> _YOUR OBJECTIVE_: Among the entries below, how many lines include the word "holds"? Reply with only the number.

[[ EXTRACTED ENTRIES open ]]

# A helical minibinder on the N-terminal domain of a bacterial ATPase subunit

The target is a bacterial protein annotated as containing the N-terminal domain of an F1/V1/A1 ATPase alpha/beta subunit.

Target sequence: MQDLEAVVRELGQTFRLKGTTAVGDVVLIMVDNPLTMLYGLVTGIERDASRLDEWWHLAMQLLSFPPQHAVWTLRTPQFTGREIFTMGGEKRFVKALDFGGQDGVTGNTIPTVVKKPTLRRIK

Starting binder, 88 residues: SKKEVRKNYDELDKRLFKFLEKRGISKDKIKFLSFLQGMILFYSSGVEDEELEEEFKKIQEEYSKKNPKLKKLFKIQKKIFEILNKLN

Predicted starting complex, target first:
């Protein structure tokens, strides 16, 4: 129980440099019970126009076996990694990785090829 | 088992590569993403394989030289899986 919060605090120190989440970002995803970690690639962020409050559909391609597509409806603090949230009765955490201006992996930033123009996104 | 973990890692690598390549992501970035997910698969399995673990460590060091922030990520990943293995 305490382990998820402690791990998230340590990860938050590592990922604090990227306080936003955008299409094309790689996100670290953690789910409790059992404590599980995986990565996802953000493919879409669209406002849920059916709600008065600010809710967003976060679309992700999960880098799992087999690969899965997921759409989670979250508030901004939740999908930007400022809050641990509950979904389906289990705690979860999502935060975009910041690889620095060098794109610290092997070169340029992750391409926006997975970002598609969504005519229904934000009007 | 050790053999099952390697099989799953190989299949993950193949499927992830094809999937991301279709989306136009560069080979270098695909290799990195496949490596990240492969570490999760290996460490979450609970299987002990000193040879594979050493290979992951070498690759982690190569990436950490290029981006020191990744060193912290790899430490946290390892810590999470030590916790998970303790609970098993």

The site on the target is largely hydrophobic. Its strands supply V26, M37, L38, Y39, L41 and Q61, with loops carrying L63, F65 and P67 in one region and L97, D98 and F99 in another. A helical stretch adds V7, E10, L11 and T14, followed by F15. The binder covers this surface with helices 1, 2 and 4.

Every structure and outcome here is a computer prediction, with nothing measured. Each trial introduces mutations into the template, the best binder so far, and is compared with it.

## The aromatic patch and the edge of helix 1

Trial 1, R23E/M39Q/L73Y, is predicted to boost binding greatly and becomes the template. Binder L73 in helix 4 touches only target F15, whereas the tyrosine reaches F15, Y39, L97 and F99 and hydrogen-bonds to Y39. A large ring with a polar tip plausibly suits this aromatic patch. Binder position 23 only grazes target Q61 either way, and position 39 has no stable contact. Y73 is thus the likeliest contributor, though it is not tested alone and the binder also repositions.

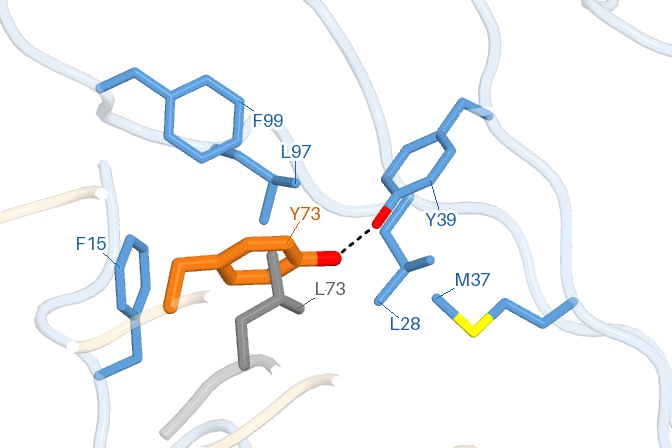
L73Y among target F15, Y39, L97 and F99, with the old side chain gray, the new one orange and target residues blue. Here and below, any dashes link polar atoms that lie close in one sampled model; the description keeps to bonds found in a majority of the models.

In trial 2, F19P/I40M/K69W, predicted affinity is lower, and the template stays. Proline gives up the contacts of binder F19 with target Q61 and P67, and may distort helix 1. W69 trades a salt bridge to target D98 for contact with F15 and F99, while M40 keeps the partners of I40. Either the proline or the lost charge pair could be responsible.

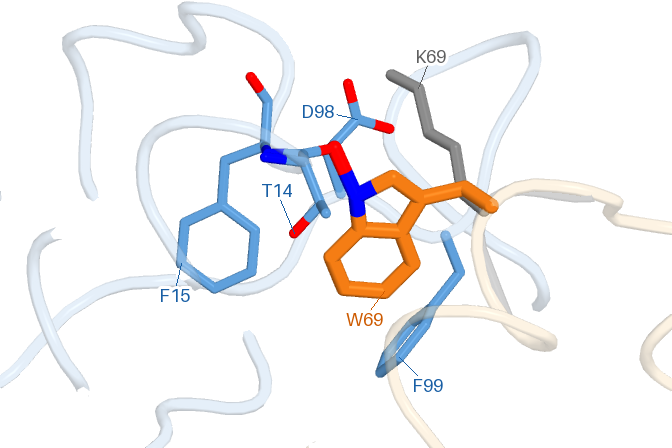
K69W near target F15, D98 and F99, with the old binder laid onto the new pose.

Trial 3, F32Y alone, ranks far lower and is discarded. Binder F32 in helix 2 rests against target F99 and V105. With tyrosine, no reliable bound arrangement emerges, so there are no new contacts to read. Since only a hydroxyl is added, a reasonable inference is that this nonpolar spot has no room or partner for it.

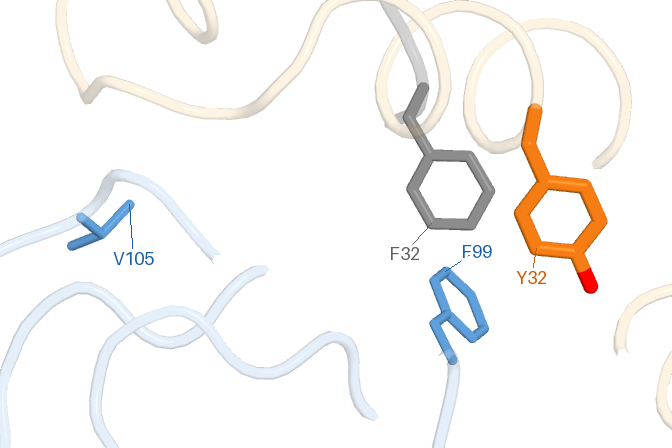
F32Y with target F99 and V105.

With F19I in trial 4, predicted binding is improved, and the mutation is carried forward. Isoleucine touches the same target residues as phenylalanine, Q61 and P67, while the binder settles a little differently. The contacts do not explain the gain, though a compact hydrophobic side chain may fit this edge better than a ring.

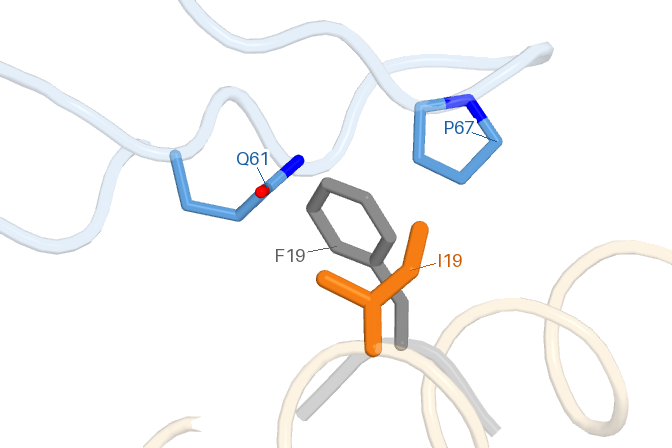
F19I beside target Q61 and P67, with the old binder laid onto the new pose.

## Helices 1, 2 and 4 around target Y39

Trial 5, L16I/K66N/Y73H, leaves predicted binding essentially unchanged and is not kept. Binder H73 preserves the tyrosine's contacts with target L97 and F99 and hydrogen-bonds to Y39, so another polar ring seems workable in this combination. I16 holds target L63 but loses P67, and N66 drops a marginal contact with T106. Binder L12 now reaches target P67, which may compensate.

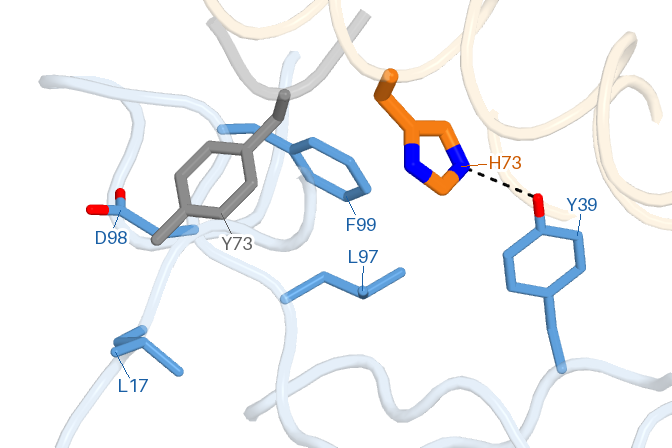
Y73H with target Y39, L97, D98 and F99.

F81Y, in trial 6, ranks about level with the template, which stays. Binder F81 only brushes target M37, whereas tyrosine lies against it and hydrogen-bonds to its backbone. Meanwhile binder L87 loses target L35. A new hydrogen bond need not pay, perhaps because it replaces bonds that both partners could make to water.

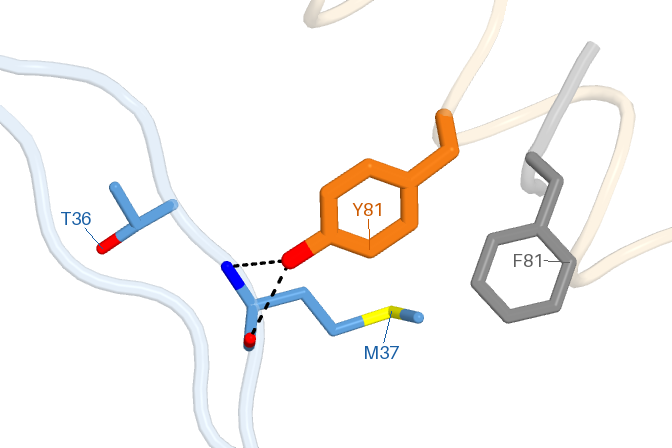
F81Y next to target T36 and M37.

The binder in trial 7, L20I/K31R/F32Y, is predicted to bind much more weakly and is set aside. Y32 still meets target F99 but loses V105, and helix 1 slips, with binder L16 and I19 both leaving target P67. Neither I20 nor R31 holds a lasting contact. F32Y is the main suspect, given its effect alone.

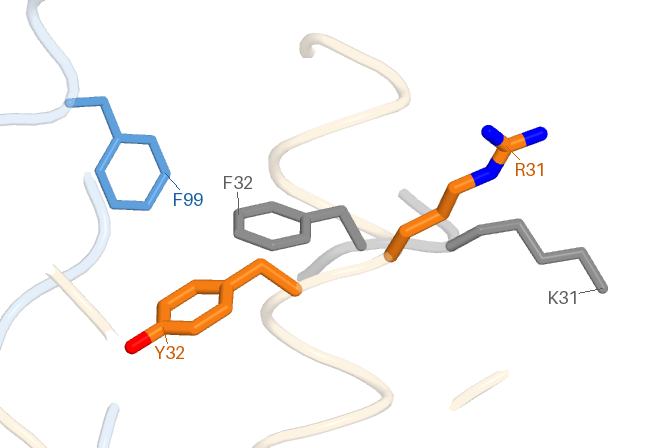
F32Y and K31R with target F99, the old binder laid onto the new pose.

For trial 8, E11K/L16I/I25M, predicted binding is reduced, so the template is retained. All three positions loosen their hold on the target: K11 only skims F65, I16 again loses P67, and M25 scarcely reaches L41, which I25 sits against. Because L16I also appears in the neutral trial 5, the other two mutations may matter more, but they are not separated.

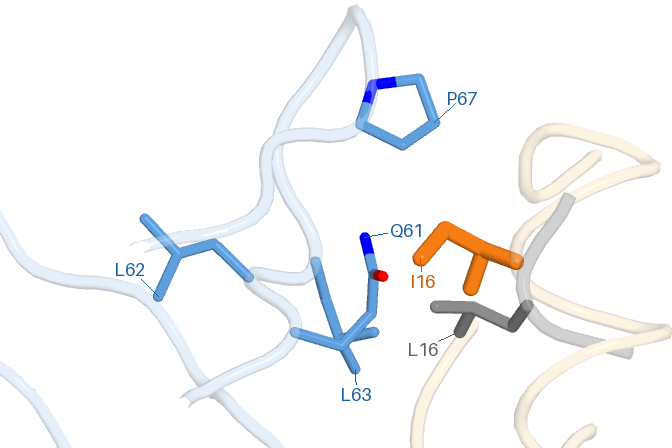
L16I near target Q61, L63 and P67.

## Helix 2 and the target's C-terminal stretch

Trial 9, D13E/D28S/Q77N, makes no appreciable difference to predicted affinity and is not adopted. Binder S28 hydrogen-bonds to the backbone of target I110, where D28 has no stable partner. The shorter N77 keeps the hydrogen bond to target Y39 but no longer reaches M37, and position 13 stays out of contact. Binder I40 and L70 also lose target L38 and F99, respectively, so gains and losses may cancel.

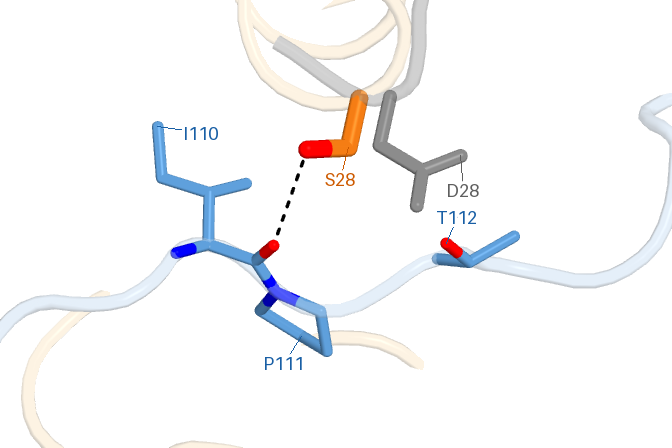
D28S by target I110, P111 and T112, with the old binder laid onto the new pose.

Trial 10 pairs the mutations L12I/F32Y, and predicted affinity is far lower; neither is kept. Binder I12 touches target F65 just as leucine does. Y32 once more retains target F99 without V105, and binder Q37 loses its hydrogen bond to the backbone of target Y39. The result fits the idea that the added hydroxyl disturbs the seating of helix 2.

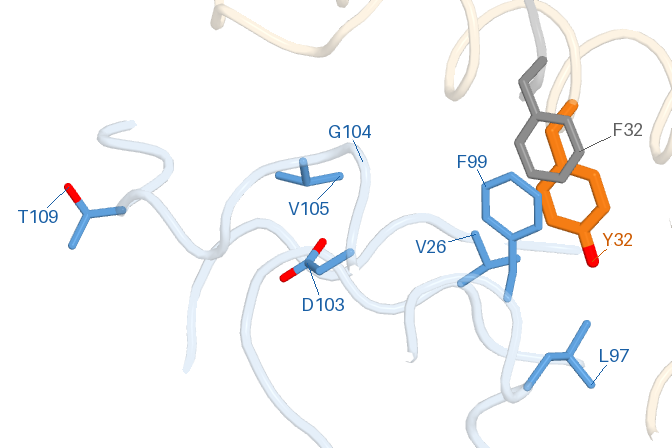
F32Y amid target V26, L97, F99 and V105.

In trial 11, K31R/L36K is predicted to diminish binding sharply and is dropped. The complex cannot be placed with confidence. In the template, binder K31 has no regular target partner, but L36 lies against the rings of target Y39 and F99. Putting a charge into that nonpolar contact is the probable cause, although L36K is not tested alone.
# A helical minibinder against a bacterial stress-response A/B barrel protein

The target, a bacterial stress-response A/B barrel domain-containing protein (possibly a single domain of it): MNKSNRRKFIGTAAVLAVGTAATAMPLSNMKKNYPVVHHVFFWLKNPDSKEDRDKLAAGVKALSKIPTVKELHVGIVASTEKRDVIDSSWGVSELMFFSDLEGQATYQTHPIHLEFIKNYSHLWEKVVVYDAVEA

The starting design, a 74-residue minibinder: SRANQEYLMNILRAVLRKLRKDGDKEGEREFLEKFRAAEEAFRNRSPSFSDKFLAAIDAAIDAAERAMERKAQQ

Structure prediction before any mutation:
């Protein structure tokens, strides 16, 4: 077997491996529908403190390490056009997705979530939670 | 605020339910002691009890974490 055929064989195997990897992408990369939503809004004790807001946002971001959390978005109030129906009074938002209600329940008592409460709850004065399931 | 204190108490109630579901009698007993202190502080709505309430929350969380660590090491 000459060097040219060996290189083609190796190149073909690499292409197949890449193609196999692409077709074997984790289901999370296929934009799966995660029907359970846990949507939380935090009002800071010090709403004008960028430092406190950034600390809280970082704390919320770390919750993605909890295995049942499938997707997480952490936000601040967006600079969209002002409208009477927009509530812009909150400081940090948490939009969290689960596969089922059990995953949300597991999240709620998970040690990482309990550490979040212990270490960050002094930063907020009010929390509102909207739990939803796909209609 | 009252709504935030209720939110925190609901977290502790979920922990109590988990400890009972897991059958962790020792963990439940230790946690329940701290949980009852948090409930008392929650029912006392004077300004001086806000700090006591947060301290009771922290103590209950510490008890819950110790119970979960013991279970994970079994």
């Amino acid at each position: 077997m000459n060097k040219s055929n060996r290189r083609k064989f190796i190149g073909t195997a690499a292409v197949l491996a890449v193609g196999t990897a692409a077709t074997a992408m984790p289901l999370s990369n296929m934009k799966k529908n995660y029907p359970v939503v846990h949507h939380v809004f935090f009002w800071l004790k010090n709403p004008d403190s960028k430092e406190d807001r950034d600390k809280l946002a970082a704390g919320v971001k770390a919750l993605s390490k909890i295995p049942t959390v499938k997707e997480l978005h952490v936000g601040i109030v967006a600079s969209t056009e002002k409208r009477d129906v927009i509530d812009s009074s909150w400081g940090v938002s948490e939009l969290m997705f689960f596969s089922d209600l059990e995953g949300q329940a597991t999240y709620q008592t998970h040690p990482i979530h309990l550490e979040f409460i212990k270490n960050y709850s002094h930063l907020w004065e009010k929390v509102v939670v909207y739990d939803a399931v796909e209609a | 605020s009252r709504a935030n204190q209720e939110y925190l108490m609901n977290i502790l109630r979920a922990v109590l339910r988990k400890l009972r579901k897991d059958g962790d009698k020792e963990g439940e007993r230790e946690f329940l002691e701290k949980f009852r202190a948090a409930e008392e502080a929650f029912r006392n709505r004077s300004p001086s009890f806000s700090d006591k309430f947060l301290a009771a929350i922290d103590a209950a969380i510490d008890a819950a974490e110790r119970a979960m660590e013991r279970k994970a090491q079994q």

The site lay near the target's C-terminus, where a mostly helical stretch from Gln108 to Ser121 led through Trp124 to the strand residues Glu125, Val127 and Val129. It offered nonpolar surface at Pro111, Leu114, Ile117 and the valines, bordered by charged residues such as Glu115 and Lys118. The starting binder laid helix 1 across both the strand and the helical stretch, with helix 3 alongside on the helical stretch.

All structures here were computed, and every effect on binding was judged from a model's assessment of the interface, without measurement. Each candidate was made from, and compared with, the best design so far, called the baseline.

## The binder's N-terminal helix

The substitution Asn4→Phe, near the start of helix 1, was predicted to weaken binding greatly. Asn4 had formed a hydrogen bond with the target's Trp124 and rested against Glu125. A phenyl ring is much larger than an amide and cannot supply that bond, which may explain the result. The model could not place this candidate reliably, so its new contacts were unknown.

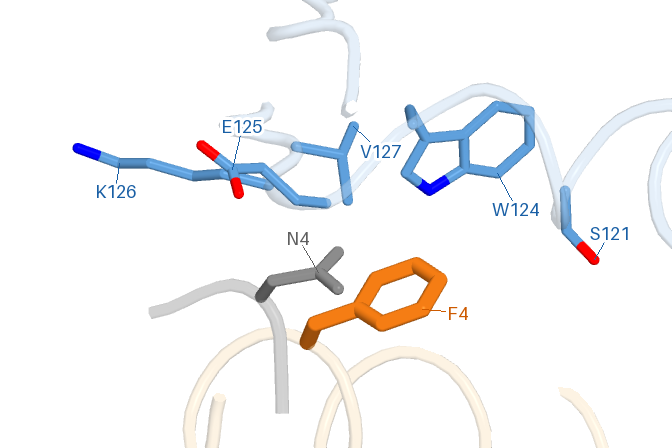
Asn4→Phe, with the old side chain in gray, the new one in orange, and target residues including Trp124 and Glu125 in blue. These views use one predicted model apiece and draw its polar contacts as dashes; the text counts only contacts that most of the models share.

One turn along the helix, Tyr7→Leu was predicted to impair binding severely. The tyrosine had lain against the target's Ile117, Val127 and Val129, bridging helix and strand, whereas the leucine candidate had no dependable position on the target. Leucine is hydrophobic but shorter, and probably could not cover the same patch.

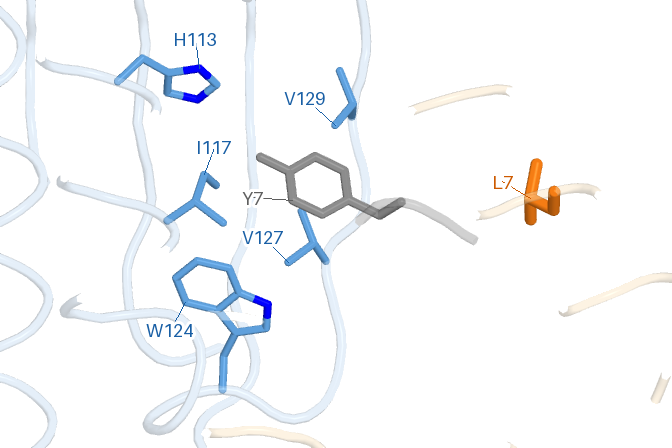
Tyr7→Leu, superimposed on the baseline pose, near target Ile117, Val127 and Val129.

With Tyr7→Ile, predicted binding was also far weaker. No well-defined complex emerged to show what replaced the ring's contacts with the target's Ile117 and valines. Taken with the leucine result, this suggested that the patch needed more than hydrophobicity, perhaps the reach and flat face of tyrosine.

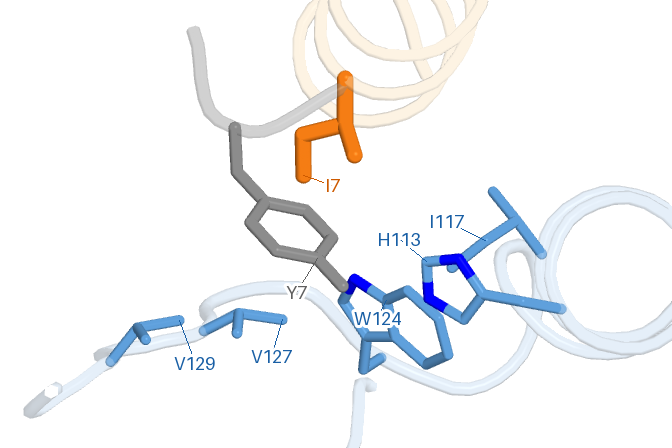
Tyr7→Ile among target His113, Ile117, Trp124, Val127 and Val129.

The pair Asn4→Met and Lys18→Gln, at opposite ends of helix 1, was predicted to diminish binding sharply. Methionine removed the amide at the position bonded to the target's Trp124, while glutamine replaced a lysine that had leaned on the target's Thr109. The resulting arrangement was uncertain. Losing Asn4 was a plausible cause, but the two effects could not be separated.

[[ EXTRACTED ENTRIES closed ]]

> _EXPECTED OUTPUT_: 2